La Belle Rafaela (1927) Tamara Lempicka
Unbeknownst to them a shy student watched painter and model from across the way and the more days he watched the more he fell in love, until unable to contain himself, he confessed he had been peeping. Surprisingly perhaps, the upshot was not a slap in the face but marriage. Lempicka lost both model and lover.
Tamara Lempicka had a long and eventful life, born in Poland, she died at the age of nearly 80 in Mexico. She was fortunate to live long enough see her work come back into fashion, a destiny afforded to few artists of the same period.
Perhaps because her work came to typify an époque, an age that became glamorous again in 1970s.
More of a gay socialite than an avant-garde artist, she popularised cubism for a smart, cosmopolitan set. Her beauty and intelligence allowed her to whirl through the beau-monde of pre-war Europe collecting lovers of both sexes and painting portraits wherever she went, a courtesan who sold her work as well as herself. Famous her encounter with D’Annunzio, poet, fascist man of action and despite his lackluster physique, tireless womaniser -Tamara was a must for his collection.
Their courtship was mainly epistolary and when they met to paint his portrait, she later said, “I don’t know what I expected, but I found a lecherous dwarf”. This was one butterfly that escaped him and sadly the portrait went unfinished.
The striking, hard transversal spotlight lends itself to photography as Tamara herself borrowed the technique from cinema lighting.

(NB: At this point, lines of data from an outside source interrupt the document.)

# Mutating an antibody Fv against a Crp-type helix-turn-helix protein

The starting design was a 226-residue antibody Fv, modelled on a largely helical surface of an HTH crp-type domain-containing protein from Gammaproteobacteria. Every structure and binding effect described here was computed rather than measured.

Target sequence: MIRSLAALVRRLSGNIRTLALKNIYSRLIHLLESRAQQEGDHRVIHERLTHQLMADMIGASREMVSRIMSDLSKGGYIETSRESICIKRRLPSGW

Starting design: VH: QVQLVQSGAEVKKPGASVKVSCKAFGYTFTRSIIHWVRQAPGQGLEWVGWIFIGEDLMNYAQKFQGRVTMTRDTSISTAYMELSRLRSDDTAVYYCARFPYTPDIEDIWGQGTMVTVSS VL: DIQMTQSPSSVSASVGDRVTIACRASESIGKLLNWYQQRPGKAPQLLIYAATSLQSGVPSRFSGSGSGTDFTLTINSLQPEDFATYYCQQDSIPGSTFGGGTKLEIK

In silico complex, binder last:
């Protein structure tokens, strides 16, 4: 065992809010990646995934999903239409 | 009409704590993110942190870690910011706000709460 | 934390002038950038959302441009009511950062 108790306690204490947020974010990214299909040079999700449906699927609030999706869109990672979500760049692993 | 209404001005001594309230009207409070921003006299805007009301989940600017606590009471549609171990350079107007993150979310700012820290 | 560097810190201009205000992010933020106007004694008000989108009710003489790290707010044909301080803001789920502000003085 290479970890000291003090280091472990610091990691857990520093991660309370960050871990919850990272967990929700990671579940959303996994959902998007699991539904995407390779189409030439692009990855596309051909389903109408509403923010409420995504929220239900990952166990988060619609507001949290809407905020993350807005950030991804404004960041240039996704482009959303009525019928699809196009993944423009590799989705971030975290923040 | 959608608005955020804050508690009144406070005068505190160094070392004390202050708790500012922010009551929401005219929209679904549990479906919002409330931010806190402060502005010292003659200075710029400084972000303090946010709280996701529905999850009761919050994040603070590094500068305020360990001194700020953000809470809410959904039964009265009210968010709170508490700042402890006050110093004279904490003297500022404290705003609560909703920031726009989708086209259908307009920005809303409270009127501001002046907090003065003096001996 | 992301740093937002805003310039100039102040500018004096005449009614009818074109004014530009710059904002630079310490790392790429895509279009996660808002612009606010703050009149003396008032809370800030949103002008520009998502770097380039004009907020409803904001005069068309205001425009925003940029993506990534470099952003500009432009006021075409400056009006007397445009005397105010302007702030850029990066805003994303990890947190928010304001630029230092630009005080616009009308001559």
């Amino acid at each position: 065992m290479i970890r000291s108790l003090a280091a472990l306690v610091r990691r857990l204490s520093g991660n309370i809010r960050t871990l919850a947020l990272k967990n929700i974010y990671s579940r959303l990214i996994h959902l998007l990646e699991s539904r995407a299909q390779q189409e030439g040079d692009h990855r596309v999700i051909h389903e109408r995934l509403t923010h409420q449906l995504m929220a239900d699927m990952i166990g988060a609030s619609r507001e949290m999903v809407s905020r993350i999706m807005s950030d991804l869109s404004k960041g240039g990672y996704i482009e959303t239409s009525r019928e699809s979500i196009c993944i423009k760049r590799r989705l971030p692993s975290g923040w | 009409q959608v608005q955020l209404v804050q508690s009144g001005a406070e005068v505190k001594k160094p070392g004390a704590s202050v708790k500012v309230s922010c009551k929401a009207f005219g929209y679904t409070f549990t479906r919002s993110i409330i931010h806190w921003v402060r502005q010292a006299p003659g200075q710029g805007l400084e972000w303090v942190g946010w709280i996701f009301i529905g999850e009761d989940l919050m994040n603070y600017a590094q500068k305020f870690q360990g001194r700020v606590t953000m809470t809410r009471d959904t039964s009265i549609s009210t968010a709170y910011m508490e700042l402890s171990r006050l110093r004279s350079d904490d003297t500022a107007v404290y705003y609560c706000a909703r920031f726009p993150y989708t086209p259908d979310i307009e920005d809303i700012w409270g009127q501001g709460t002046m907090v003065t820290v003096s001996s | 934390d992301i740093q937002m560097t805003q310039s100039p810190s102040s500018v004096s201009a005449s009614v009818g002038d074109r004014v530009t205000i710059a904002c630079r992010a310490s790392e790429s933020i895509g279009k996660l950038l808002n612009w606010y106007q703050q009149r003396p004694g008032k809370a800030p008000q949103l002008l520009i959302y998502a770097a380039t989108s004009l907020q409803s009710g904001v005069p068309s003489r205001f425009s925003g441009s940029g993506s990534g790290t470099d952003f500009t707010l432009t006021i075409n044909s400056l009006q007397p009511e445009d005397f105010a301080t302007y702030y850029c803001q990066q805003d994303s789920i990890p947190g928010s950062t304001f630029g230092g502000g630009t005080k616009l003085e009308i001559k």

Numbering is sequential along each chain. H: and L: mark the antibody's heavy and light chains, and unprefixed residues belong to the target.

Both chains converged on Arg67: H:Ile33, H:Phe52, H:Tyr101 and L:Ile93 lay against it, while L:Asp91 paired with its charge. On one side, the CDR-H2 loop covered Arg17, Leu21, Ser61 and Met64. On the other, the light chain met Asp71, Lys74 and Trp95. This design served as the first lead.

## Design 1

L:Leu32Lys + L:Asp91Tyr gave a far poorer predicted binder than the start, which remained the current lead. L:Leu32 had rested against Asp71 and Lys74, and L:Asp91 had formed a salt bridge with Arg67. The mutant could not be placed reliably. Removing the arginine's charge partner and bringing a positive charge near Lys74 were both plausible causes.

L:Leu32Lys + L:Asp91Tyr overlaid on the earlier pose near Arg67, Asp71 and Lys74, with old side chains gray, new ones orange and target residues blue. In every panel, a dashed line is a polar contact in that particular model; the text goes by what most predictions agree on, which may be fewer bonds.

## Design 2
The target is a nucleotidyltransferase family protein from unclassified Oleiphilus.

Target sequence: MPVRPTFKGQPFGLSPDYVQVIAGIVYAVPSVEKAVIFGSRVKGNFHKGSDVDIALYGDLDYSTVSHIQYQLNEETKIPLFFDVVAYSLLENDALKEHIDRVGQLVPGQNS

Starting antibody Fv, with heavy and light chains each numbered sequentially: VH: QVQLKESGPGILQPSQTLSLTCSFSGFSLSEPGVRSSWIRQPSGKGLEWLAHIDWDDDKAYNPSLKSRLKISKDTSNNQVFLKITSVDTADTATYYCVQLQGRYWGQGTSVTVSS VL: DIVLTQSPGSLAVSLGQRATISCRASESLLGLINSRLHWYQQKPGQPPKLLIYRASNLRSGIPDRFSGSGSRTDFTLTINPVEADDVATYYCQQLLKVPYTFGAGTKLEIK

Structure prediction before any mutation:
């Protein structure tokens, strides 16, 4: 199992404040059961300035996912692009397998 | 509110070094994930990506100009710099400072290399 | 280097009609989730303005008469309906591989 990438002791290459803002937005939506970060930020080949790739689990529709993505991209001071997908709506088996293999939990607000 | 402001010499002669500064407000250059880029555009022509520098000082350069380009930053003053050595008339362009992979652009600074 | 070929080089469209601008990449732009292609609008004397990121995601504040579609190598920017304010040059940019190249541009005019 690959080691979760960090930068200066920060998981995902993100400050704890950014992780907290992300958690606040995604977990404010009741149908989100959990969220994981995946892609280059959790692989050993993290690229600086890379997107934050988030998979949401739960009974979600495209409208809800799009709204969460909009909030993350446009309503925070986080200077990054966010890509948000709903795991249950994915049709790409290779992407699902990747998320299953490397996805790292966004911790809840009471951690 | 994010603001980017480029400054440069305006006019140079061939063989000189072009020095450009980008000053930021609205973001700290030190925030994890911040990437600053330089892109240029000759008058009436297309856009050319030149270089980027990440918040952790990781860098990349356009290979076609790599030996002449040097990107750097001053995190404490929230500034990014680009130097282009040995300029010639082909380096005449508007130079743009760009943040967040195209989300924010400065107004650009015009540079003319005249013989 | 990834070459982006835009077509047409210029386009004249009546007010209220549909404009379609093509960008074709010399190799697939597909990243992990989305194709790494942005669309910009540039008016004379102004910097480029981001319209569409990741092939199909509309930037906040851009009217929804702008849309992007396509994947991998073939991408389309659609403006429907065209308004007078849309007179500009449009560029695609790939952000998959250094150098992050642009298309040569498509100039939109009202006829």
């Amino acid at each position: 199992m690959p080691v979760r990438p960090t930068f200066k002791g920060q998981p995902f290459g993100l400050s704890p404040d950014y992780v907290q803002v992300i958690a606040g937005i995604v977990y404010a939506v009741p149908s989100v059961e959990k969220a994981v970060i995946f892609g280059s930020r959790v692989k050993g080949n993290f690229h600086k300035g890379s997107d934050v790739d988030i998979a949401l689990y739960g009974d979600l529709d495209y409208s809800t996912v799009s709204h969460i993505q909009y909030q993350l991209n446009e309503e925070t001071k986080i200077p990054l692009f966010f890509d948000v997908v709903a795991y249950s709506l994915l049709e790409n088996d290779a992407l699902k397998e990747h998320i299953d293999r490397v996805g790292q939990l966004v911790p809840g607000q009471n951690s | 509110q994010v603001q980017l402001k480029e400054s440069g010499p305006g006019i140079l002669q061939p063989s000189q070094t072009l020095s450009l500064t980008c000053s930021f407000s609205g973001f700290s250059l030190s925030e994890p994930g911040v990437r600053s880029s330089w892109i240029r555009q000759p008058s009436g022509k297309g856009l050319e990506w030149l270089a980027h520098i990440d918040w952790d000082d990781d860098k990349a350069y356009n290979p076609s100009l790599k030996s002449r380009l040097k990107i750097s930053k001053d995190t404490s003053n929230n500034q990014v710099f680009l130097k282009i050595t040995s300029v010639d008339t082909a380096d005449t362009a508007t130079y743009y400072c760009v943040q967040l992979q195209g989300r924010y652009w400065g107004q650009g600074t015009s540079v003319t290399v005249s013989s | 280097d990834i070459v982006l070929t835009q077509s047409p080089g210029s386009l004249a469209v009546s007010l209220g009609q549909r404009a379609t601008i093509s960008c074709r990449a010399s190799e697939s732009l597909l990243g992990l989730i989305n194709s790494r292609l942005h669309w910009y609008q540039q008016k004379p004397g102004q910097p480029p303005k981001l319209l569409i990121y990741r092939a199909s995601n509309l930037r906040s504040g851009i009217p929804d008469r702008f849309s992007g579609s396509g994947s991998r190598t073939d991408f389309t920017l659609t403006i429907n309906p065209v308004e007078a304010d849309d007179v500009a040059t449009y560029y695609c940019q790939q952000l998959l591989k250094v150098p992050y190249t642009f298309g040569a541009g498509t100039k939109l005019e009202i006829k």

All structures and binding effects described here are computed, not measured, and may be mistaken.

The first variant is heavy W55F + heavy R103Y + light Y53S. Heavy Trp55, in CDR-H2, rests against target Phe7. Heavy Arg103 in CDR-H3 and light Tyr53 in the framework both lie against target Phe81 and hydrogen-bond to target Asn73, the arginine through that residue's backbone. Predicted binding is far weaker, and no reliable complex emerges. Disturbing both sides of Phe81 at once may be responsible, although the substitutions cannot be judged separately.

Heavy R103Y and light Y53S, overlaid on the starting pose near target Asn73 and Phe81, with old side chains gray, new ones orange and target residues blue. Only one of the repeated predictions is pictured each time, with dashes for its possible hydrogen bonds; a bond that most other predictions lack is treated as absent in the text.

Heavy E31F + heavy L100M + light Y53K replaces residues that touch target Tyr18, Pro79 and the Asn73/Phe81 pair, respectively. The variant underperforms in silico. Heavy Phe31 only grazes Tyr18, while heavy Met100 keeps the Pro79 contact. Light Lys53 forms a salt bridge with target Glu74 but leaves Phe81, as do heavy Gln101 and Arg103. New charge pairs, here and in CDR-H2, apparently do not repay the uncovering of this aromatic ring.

But whereas the cinematographer would soften the harsh spotlight with soft focus, the painter uses the hardness for effect. Art Deco made much of these hard lines, flat surfaces with acute angles; her genius was to encapsulate the essence of Deco in her portraits. Each portrait has one dominant colour so that one could make a rainbow exhibition of her work arcing from the red of Bella Rafaela on to the blue of “The Musician”, the brilliant, brief spectrum of the Jazz Age. A curiosity of the painting is that although high in detail the model is Eve herself, she has no navel.
My version is immediately recognisable as a Lempicka, it shares the cross lighting of a single spotlight. The model was a shy gym teacher who brought the weights with her.